却听他丝毫没有适可而止的意思:“先驸马卫桑出身清流名门,又得先帝赐婚,败军之际、危难之间、紫宸殿前,他更是以性命替殿下铺路。这些事我一样都做不到。”
他说这些话的时候很冷静,甚至带着一丝对自己残酷的剖析:“我没有名分,没有家世,没有他那种干干净净的出身,所以我也不打算与他争那个位置。无论当年在公主府,现在,还是往后,我所求的一直都是在殿下身边有一个不会被人质疑,不会遭到驱赶的位置,仅此而已。”
他说完之后,帐内便倏而安静了下来。
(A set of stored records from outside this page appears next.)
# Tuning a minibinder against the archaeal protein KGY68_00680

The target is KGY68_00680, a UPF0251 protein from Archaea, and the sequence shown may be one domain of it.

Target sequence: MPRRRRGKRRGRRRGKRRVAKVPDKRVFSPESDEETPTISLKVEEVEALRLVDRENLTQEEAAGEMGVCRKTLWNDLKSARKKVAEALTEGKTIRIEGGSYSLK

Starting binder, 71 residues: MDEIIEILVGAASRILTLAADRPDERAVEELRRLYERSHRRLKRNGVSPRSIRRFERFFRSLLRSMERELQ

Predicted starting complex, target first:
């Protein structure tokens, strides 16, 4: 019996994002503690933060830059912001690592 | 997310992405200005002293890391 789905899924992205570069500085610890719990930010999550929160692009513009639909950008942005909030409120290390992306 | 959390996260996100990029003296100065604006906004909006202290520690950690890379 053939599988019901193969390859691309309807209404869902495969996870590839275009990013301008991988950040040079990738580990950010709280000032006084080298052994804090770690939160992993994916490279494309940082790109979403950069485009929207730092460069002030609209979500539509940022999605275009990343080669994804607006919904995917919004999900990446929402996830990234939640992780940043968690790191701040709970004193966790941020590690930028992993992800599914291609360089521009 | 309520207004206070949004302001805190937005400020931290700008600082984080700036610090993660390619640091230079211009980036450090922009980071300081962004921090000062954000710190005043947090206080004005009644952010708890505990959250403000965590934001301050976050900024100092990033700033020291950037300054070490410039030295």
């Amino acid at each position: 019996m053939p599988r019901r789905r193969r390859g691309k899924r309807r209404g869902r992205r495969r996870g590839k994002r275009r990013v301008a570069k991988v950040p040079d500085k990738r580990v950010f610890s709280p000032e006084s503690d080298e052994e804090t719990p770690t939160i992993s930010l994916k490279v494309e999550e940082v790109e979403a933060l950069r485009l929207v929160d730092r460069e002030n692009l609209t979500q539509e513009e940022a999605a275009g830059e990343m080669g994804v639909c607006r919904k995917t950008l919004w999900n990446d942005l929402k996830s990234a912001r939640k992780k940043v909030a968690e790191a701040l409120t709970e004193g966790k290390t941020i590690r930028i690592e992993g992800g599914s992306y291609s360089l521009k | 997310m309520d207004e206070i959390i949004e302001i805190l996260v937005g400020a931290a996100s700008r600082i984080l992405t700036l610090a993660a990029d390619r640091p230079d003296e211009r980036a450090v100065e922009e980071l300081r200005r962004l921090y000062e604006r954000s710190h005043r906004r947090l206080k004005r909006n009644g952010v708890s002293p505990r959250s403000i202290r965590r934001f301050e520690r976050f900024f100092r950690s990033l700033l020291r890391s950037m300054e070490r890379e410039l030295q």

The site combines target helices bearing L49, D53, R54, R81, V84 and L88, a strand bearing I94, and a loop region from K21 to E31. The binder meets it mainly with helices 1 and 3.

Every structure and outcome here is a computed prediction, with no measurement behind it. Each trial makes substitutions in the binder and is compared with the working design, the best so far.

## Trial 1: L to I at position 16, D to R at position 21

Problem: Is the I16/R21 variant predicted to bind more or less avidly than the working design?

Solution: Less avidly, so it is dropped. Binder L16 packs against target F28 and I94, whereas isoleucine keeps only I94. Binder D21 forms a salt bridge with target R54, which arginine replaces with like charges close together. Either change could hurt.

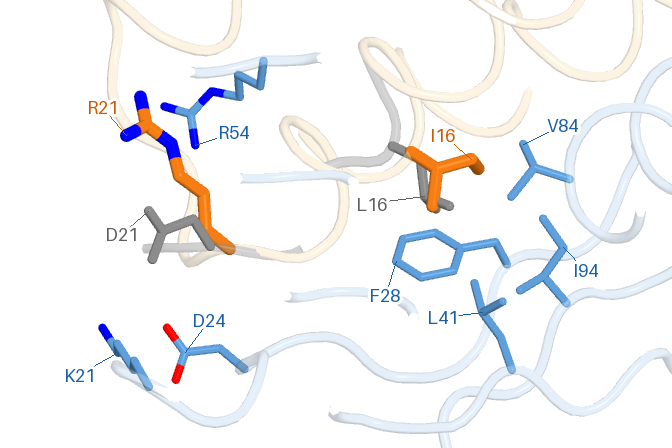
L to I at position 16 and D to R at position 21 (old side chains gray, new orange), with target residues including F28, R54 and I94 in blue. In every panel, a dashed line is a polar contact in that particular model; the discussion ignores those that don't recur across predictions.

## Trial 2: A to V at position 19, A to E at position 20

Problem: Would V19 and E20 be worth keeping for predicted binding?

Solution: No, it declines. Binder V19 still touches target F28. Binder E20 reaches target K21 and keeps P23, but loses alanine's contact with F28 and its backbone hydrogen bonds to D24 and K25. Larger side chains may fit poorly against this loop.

庄孟衍反而感到了一种少见的轻松,他终于将那些一直压在心底的话摊开在了两个人之间。
他嫉妒卫桑。
这一点,早在卫桑还未成为驸马时,他便已心知肚明。因为卫桑太干净了,与他满身的污浊形成鲜明而刺目的对比。他甚至畏惧从姜云昭口中听到那个名字,也抗拒任何与卫桑有关的消息。
可怕什么来什么。他求而不得的东西,于卫桑而言却唾手可得。甚至不必卫桑主动争取,自有先帝以卫家满门的性命相胁,逼他尚主。
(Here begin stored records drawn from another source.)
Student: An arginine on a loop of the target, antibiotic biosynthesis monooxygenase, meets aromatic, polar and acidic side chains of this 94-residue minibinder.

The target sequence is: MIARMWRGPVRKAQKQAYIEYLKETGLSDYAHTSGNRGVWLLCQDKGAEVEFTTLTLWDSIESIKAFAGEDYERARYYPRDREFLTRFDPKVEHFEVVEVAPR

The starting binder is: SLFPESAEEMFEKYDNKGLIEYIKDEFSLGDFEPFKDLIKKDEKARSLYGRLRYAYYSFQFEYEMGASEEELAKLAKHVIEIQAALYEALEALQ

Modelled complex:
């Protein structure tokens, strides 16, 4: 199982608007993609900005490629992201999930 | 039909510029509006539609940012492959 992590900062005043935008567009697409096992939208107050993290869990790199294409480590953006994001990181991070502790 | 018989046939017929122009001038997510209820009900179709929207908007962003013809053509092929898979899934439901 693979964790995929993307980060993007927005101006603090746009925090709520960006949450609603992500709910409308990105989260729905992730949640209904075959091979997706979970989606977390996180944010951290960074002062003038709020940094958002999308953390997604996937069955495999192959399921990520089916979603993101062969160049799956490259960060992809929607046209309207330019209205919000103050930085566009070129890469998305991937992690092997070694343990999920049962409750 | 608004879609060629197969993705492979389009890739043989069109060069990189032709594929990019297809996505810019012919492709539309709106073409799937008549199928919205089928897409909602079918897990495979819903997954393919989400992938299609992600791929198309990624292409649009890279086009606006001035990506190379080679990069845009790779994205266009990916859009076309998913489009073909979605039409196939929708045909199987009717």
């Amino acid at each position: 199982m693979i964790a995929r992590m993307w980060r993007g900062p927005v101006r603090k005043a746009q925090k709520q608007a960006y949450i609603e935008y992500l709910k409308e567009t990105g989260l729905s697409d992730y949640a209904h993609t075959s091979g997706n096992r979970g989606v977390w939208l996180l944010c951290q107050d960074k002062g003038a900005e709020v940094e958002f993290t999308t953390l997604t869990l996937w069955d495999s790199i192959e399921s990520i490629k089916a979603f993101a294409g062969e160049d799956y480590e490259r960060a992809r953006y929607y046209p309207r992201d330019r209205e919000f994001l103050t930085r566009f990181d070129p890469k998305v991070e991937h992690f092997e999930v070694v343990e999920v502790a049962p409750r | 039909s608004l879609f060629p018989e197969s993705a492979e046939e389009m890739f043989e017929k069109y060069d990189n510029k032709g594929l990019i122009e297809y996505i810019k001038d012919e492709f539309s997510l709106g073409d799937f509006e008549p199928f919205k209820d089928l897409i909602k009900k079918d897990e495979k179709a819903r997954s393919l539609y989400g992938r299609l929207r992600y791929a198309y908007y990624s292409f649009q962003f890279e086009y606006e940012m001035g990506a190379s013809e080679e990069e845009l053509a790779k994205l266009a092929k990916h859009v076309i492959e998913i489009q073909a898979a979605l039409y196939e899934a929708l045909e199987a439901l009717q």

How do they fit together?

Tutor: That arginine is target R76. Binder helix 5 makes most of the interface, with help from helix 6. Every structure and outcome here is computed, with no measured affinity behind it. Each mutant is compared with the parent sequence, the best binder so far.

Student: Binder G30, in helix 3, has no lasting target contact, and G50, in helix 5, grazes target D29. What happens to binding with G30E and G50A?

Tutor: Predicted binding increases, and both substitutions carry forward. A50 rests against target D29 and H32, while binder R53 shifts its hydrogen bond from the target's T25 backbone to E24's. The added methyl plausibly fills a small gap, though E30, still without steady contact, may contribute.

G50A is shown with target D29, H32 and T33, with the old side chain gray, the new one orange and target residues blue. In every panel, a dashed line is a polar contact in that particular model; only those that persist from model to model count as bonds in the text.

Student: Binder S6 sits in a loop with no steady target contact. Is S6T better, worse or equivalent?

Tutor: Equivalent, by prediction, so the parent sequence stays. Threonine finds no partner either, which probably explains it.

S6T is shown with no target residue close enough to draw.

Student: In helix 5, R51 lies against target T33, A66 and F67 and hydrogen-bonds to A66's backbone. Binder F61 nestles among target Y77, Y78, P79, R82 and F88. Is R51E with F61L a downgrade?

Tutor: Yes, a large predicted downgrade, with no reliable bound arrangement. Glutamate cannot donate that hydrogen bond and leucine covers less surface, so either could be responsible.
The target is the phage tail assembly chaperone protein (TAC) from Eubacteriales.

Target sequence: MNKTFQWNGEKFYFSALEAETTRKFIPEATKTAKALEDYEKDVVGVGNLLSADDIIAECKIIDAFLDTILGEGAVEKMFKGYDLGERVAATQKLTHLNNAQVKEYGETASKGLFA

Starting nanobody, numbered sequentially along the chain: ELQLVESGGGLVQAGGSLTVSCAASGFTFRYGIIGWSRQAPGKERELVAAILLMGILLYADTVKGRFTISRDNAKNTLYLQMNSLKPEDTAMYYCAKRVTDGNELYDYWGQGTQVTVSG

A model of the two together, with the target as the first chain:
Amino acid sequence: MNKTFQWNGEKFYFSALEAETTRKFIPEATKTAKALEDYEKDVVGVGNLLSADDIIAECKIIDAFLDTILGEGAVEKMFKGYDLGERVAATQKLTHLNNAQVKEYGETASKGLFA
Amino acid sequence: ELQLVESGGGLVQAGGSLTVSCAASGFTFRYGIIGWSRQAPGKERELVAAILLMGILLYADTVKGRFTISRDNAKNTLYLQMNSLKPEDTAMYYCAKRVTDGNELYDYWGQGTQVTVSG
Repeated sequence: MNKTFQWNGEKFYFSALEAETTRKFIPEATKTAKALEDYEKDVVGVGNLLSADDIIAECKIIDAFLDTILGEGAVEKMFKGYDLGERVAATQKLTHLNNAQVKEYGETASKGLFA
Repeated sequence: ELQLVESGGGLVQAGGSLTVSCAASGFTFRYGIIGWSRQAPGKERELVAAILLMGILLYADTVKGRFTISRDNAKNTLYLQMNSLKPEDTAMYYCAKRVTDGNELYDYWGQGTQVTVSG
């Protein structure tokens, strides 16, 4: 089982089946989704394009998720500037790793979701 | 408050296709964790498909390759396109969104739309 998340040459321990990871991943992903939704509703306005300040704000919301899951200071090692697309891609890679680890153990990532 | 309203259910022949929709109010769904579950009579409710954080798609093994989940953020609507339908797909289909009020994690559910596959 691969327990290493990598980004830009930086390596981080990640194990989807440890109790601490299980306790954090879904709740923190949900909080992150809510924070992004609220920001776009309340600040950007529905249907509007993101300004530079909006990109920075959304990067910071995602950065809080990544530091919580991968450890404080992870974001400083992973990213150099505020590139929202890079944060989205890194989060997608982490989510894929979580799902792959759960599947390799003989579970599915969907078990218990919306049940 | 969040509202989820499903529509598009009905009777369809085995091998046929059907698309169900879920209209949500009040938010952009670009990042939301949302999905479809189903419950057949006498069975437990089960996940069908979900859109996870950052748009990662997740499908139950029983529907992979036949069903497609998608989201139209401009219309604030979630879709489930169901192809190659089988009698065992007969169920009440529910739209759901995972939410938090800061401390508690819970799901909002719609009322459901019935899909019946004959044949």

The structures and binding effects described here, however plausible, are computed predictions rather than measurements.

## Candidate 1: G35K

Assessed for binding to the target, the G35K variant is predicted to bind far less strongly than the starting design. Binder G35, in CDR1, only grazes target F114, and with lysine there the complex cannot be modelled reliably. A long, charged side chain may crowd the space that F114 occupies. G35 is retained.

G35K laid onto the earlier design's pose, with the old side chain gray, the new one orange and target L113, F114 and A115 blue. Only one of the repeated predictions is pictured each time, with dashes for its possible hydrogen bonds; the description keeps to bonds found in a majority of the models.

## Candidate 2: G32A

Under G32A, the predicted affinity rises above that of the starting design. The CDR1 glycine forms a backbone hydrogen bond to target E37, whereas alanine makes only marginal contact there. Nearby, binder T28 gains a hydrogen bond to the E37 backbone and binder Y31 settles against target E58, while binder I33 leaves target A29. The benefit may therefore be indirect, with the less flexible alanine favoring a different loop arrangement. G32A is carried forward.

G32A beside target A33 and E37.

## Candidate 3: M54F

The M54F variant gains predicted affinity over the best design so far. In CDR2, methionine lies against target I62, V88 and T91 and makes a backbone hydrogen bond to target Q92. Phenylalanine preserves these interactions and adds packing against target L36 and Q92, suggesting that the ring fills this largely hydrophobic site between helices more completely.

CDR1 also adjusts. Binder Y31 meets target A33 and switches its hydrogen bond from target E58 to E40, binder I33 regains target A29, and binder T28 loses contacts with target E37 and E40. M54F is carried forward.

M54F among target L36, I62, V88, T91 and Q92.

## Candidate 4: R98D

卫桑得到了庄孟衍求而不得的身份,得到了光明正大站在姜云昭身边的资格。他什么都不必做,甚至连这门婚事都是被迫的,丝毫不会折损他那纤尘不染的清高。
如今卫桑不在了。庄孟衍终于可以站在姜云昭身侧,他拥有了曾经最渴望的东西——靠近她、参与她的决策、在她沉默时安静地陪在身侧。可他心里清楚,这一切的获得,并非因为他比卫桑更好,而是因为卫桑不在。
他甚至不敢细想这个事实。
卫桑真是太狡猾了。他却忍不住想道。
一死了之,却彻底成为姜云昭记忆中永远也无法抹去的身影。他的确不争不抢,只是在最恰当的时机用最决绝的方式留在她心中罢了。往后无论多少人站在姜云昭身边,都不会再有人能取代他。
毕竟,一个已经死去的人永远是最完美的。